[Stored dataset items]
########################################
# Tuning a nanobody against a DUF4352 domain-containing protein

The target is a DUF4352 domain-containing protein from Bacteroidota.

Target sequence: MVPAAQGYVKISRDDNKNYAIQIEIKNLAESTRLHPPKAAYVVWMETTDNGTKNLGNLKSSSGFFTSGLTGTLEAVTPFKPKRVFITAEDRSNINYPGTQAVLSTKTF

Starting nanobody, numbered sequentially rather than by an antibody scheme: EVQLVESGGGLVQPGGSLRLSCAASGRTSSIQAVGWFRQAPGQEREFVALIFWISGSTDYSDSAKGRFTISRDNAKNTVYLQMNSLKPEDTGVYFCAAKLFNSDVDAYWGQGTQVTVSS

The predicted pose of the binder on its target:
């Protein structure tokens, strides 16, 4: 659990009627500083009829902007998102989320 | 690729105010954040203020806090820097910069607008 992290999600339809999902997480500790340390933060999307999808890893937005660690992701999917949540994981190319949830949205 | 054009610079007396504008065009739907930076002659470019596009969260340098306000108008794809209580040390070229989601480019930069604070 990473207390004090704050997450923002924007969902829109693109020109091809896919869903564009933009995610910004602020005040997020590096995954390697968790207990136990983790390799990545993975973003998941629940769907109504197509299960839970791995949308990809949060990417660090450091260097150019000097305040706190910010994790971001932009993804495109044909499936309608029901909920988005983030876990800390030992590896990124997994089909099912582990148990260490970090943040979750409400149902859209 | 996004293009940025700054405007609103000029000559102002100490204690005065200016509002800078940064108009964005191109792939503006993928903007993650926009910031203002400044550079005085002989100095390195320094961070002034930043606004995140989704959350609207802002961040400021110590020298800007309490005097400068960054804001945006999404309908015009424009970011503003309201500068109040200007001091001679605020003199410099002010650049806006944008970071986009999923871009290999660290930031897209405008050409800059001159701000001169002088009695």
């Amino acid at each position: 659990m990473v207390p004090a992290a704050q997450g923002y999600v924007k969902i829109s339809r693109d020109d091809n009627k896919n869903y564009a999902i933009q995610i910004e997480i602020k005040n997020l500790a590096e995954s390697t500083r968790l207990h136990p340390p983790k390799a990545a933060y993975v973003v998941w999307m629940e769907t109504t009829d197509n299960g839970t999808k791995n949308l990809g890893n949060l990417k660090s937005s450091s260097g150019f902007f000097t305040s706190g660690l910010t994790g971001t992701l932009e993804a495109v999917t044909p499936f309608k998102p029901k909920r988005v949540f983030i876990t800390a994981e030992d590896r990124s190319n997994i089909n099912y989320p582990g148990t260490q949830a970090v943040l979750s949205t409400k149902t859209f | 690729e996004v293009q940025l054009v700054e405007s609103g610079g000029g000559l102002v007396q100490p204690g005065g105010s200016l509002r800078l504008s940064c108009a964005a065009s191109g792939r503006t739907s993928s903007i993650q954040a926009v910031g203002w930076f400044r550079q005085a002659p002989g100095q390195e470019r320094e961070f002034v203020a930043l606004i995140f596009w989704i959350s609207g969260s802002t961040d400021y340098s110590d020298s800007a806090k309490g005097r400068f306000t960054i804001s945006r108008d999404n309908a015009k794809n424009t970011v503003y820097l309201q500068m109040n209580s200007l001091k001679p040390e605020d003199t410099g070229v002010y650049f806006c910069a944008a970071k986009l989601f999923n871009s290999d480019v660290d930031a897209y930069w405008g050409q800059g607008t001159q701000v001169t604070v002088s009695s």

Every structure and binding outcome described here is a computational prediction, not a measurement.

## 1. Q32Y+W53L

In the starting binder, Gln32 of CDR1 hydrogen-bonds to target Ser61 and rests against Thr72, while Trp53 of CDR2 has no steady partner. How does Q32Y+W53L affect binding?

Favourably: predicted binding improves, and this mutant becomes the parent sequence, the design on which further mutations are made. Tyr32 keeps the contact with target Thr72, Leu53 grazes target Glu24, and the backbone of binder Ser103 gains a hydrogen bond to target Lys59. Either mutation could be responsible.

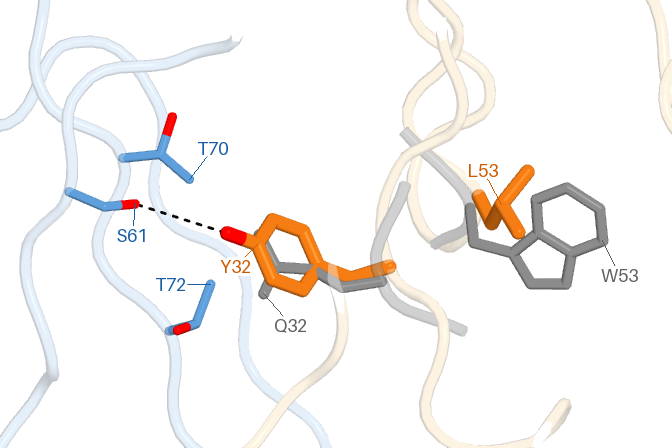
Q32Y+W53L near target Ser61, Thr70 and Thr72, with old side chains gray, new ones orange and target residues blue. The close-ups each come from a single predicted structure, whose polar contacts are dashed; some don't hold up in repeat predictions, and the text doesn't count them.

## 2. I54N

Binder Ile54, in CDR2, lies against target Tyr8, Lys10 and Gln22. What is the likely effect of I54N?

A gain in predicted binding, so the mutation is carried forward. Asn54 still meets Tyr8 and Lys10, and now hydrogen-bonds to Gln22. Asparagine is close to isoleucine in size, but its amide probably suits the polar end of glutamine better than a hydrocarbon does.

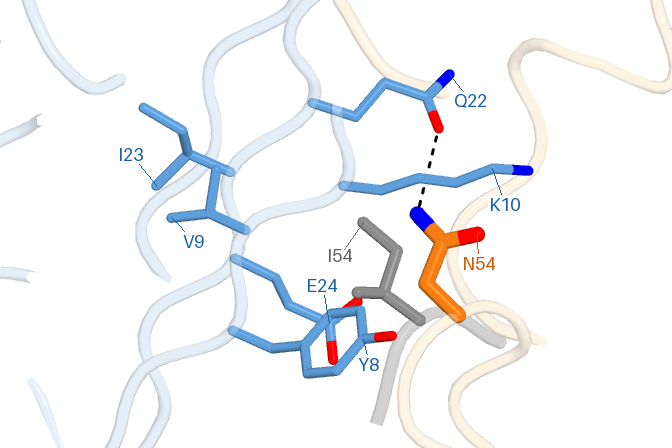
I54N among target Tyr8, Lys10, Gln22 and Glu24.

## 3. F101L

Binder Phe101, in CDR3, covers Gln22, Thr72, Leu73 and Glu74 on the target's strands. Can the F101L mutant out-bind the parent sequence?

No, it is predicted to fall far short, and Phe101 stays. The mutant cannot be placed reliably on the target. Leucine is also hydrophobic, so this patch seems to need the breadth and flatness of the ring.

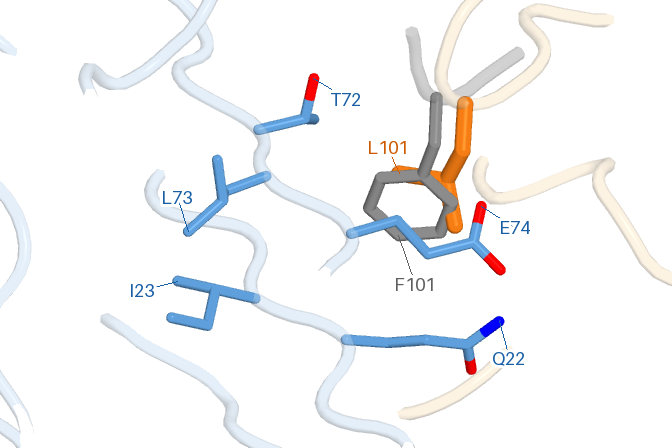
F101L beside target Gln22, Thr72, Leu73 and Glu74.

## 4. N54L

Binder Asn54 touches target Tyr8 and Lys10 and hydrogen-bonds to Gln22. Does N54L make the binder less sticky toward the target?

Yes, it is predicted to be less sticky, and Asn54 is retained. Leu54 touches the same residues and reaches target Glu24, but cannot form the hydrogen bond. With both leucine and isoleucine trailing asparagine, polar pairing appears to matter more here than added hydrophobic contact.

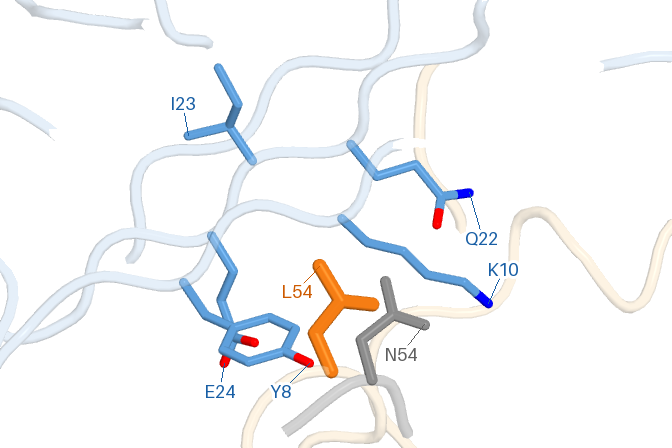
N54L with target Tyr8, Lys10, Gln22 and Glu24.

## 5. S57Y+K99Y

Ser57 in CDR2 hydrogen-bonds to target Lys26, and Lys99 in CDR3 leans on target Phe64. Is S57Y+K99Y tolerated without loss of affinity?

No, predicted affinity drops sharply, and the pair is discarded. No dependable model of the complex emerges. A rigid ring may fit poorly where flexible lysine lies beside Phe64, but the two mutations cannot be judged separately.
########################################
Exercise details = Look above for the line containing "Ser57 in CDR2"; copy from it through the last line, exactly, and nothing more.

Solution =
Ser57 in CDR2 hydrogen-bonds to target Lys26, and Lys99 in CDR3 leans on target Phe64. Is S57Y+K99Y tolerated without loss of affinity?

No, predicted affinity drops sharply, and the pair is discarded. No dependable model of the complex emerges. A rigid ring may fit poorly where flexible lysine lies beside Phe64, but the two mutations cannot be judged separately.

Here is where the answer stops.